Using the records that follow, reproduce exactly the lines starting at the line containing "Leucine (orange) in" and ending at the line containing "Serine in place of binder Asp53, with". Include both end lines and no pictures.

***** Excerpted data *****

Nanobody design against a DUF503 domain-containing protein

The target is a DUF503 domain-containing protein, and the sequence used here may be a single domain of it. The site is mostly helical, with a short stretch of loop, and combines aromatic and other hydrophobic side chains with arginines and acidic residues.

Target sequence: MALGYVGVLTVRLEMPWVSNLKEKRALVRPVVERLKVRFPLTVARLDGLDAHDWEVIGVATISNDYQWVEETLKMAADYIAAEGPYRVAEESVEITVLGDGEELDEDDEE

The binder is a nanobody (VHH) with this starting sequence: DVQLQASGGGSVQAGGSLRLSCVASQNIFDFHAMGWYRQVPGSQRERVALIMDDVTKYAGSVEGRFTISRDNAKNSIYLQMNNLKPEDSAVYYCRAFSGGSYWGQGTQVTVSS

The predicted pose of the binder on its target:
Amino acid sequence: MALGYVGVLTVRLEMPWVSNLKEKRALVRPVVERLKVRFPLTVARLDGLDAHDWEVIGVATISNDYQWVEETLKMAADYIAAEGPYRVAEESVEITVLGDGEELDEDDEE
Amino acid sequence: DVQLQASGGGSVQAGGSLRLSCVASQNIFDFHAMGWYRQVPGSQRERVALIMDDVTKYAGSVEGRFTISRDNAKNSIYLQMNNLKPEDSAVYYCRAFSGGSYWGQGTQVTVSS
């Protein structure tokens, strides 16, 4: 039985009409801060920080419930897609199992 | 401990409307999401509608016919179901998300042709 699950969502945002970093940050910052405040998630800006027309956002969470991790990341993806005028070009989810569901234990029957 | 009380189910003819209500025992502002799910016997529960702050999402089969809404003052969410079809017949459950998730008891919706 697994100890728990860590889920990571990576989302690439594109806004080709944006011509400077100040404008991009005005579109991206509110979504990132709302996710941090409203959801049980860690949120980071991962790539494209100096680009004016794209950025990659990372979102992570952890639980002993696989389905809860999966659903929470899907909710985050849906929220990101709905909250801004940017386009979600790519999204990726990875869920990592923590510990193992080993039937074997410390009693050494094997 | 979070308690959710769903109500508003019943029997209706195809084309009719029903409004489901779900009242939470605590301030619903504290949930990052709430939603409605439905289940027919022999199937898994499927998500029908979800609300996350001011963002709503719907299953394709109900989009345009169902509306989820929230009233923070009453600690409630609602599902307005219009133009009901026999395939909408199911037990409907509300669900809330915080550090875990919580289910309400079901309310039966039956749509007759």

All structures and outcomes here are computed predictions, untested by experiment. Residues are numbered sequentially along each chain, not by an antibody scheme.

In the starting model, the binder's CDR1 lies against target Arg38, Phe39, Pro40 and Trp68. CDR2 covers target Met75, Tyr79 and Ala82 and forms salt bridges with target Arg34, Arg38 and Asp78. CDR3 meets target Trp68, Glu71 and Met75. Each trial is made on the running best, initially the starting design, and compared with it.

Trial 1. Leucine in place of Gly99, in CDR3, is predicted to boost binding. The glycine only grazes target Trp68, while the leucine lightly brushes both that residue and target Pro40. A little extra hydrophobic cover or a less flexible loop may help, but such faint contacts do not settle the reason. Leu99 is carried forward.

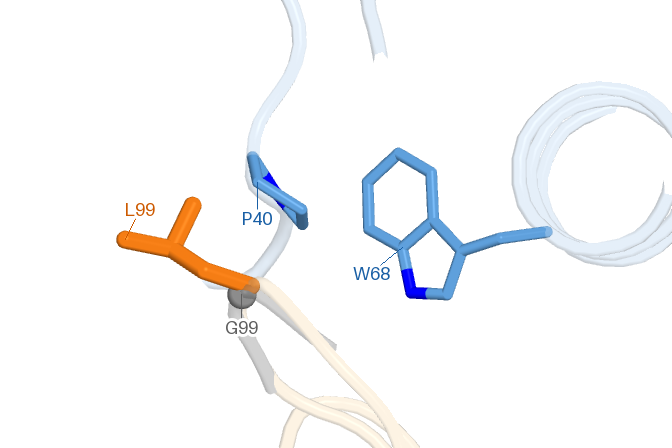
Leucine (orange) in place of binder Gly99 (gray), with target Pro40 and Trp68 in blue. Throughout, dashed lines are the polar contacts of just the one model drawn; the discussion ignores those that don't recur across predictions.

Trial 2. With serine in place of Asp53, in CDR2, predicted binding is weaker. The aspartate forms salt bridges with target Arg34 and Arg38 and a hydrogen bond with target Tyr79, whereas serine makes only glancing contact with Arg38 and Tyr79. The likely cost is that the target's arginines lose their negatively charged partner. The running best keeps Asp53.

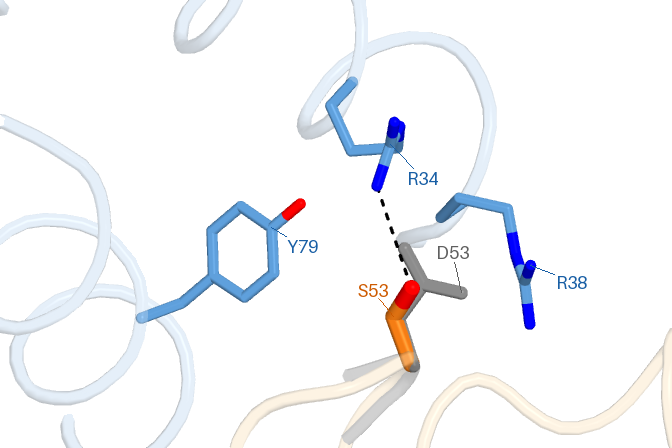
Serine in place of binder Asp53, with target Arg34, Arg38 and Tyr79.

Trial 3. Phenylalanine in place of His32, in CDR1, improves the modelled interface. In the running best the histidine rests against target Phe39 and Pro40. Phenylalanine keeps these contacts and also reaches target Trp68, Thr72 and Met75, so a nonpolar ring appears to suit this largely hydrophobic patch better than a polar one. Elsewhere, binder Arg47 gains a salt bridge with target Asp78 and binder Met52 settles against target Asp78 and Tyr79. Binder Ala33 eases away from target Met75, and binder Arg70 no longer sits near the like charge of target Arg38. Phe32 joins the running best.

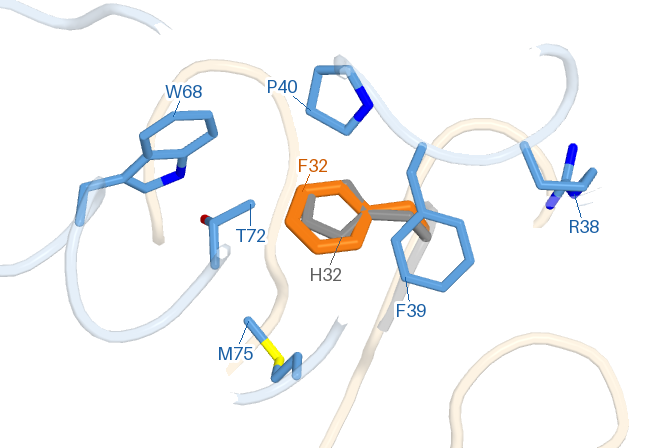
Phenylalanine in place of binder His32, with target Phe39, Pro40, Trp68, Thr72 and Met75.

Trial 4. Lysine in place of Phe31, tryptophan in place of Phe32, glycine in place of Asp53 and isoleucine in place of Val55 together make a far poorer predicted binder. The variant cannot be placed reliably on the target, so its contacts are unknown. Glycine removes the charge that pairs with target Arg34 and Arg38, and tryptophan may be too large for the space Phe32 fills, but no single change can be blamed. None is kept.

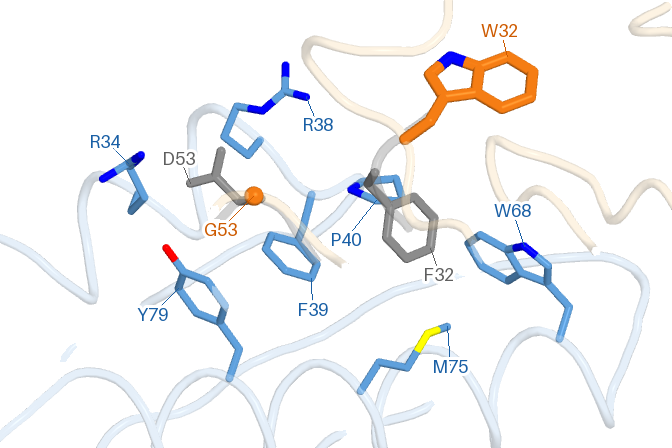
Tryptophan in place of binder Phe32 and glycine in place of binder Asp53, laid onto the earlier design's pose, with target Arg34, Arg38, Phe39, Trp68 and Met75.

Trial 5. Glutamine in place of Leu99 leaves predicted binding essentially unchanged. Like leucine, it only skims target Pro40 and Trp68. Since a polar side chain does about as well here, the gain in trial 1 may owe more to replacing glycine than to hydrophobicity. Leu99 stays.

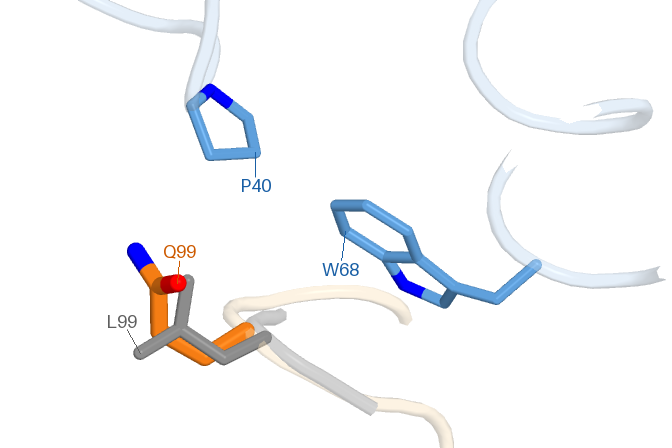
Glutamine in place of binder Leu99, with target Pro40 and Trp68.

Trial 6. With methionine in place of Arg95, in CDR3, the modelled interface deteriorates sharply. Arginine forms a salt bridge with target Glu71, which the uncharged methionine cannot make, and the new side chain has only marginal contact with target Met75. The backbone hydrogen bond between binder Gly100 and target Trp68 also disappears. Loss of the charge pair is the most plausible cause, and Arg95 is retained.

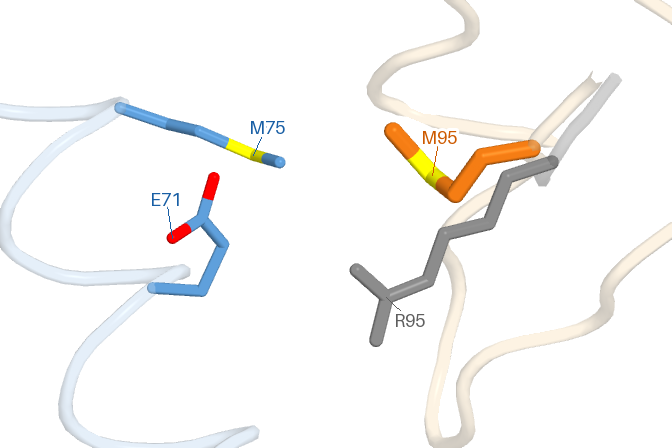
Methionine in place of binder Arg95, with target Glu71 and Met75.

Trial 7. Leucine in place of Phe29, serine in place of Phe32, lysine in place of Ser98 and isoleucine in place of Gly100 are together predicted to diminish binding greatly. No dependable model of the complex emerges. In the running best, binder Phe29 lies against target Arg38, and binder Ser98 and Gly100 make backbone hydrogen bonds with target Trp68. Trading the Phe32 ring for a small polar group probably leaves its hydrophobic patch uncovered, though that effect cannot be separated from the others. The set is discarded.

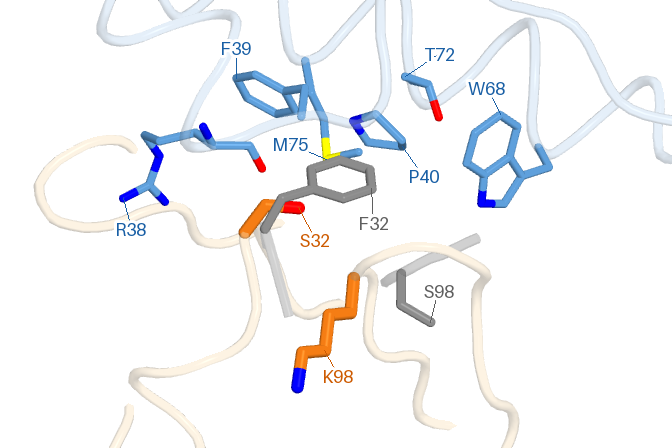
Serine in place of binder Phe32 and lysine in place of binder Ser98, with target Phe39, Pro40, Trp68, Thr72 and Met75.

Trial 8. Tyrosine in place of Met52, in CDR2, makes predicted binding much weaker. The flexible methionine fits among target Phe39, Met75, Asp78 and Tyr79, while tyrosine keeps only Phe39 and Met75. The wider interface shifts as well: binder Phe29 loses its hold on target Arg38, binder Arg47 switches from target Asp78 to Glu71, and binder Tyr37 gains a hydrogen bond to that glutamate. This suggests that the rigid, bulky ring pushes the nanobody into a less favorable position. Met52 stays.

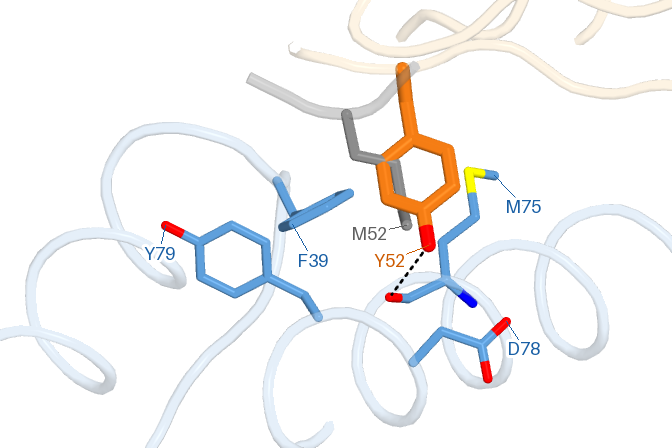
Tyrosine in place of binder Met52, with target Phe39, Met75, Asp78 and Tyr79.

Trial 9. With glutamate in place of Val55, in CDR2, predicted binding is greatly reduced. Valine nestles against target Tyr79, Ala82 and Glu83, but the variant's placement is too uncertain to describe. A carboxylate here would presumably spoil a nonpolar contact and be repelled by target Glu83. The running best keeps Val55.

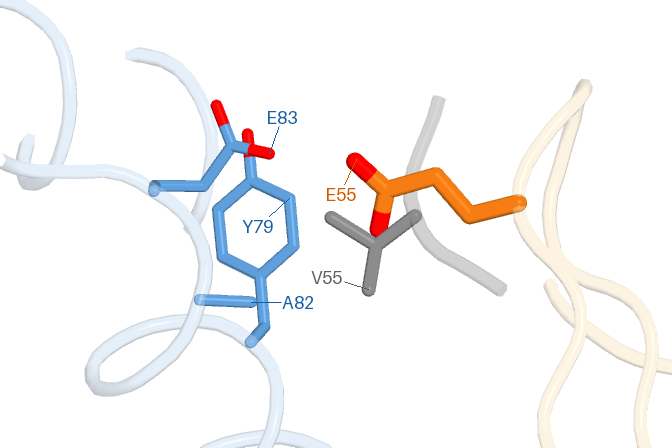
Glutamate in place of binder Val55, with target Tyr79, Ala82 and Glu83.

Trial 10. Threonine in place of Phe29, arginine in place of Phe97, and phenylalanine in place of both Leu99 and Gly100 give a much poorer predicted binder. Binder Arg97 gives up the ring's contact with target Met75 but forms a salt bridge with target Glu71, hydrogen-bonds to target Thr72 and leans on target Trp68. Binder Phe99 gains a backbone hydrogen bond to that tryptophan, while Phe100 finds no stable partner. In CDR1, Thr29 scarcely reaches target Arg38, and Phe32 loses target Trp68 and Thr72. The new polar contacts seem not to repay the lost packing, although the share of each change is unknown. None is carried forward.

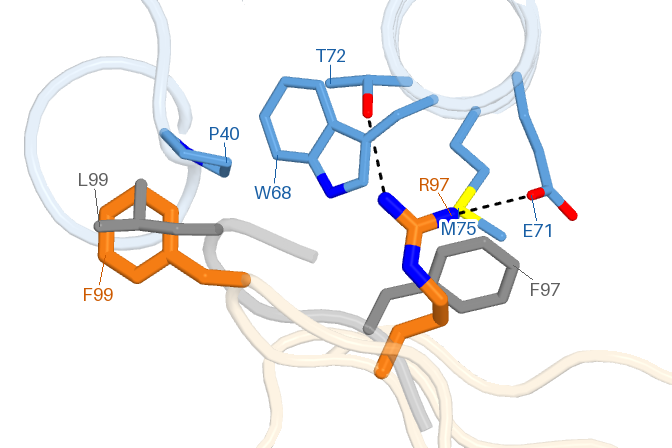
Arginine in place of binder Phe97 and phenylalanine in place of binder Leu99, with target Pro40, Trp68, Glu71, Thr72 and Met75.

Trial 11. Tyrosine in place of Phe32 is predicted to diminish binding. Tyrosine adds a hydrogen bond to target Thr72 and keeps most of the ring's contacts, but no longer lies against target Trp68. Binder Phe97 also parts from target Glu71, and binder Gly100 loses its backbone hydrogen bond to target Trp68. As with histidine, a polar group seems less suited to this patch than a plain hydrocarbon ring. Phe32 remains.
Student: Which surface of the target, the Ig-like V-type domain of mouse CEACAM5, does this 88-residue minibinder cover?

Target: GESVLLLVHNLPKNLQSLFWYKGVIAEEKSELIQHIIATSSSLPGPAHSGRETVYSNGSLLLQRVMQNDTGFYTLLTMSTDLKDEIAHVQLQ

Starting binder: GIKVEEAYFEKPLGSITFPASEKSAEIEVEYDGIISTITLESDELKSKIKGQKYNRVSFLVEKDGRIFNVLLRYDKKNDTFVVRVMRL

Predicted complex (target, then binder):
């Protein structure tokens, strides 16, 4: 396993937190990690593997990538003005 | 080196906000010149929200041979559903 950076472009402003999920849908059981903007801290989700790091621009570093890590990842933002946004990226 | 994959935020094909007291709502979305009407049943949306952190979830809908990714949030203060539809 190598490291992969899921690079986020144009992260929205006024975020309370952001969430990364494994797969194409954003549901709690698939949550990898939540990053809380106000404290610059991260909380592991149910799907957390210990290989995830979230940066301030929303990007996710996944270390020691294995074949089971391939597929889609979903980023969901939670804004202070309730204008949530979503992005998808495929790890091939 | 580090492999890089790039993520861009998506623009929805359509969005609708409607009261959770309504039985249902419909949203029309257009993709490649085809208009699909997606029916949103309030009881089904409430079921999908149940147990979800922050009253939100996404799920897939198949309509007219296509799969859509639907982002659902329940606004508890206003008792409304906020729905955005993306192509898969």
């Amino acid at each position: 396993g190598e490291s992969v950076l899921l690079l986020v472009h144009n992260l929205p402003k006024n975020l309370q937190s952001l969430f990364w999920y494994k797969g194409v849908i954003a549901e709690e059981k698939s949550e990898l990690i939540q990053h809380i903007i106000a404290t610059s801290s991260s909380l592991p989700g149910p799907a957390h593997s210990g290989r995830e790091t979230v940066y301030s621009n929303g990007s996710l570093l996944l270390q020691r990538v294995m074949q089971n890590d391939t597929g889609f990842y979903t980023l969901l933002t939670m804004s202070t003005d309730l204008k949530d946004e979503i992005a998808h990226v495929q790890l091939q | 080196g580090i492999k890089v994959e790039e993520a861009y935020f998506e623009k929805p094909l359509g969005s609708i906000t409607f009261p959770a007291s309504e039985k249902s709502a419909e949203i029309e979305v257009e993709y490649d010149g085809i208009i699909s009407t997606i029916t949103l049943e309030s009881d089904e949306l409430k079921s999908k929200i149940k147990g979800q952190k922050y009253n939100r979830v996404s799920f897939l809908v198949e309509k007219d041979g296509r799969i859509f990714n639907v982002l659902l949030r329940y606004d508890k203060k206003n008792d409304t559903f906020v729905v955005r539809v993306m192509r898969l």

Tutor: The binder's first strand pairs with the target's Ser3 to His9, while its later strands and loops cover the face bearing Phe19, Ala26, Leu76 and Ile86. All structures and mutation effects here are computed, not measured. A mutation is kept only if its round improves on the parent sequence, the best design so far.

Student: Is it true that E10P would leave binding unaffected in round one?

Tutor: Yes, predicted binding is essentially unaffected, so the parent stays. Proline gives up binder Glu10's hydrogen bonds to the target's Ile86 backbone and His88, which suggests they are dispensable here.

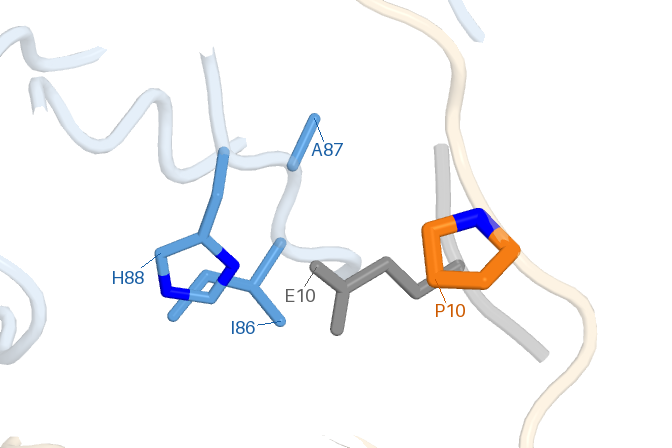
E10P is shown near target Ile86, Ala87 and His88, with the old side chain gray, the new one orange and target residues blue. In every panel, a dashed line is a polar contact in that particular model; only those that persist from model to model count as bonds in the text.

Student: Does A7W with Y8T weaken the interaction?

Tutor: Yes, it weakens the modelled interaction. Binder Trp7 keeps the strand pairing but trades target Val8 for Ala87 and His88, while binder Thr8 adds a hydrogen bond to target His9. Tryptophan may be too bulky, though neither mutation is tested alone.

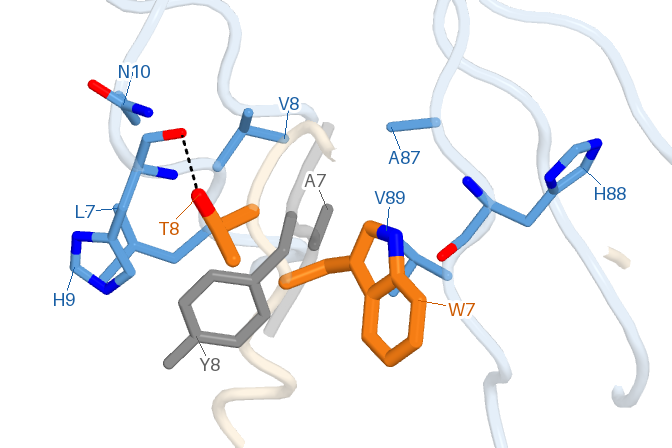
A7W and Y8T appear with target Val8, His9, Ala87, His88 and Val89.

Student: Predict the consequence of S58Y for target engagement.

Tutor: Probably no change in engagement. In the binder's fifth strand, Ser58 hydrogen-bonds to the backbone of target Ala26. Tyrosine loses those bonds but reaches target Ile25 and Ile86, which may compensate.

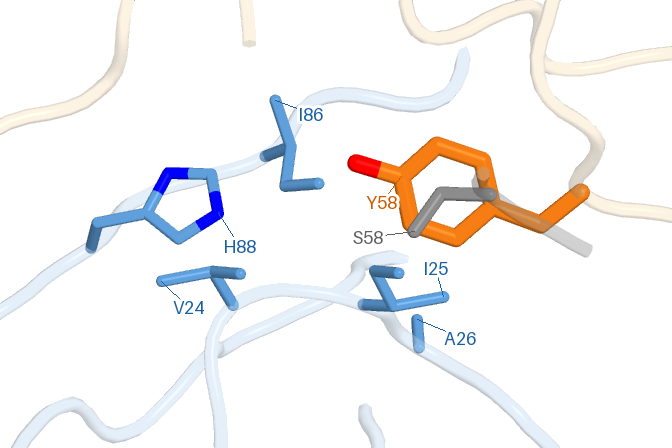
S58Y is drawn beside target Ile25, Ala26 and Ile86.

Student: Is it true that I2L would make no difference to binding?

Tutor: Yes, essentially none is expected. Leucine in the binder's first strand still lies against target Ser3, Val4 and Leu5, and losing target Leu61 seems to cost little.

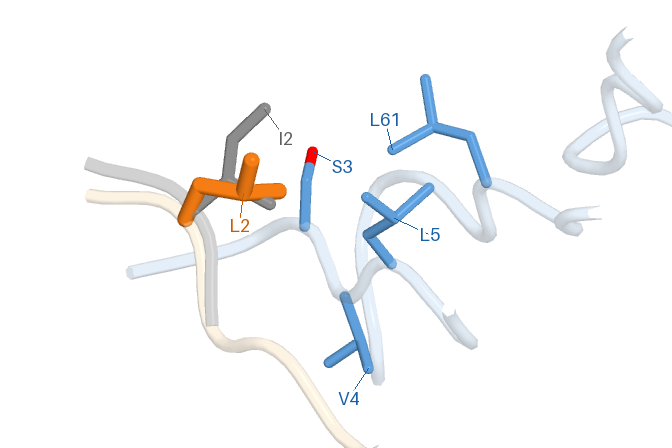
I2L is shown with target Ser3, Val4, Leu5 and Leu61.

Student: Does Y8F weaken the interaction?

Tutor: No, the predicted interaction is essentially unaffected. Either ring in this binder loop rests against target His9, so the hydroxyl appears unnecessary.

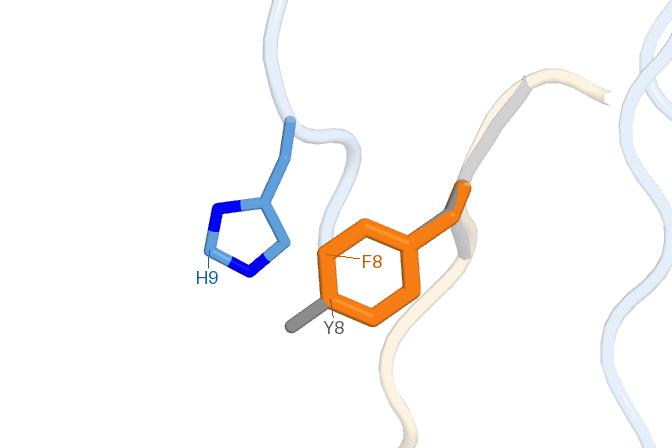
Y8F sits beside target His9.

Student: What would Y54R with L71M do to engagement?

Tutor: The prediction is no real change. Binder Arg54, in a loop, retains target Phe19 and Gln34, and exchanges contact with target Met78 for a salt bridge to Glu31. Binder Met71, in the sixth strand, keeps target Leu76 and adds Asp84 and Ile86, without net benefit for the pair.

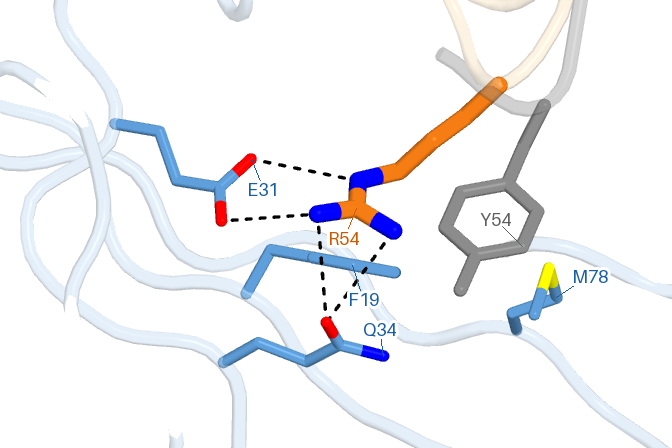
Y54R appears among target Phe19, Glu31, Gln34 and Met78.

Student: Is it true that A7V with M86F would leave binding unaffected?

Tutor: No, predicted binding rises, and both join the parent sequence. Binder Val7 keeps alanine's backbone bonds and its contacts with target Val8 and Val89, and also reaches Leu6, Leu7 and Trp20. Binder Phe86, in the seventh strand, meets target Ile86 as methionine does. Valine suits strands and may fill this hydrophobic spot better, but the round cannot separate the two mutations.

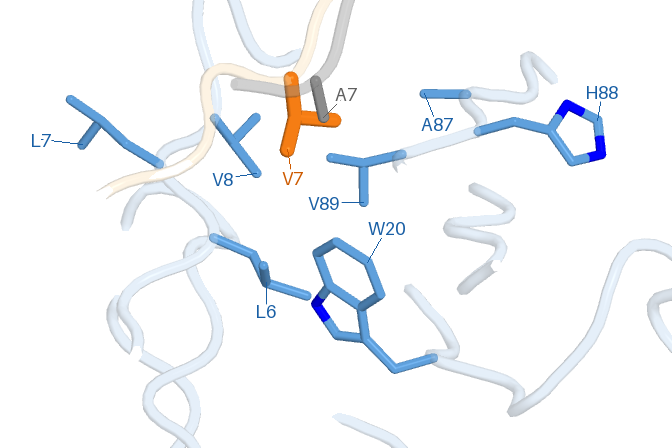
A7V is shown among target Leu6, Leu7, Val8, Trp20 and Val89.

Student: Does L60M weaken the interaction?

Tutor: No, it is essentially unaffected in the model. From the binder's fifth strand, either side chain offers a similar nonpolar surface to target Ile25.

*****

_The completed task_:
Leucine (orange) in place of binder Gly99 (gray), with target Pro40 and Trp68 in blue. Throughout, dashed lines are the polar contacts of just the one model drawn; the discussion ignores those that don't recur across predictions.

Trial 2. With serine in place of Asp53, in CDR2, predicted binding is weaker. The aspartate forms salt bridges with target Arg34 and Arg38 and a hydrogen bond with target Tyr79, whereas serine makes only glancing contact with Arg38 and Tyr79. The likely cost is that the target's arginines lose their negatively charged partner. The running best keeps Asp53.

Serine in place of binder Asp53, with target Arg34, Arg38 and Tyr79.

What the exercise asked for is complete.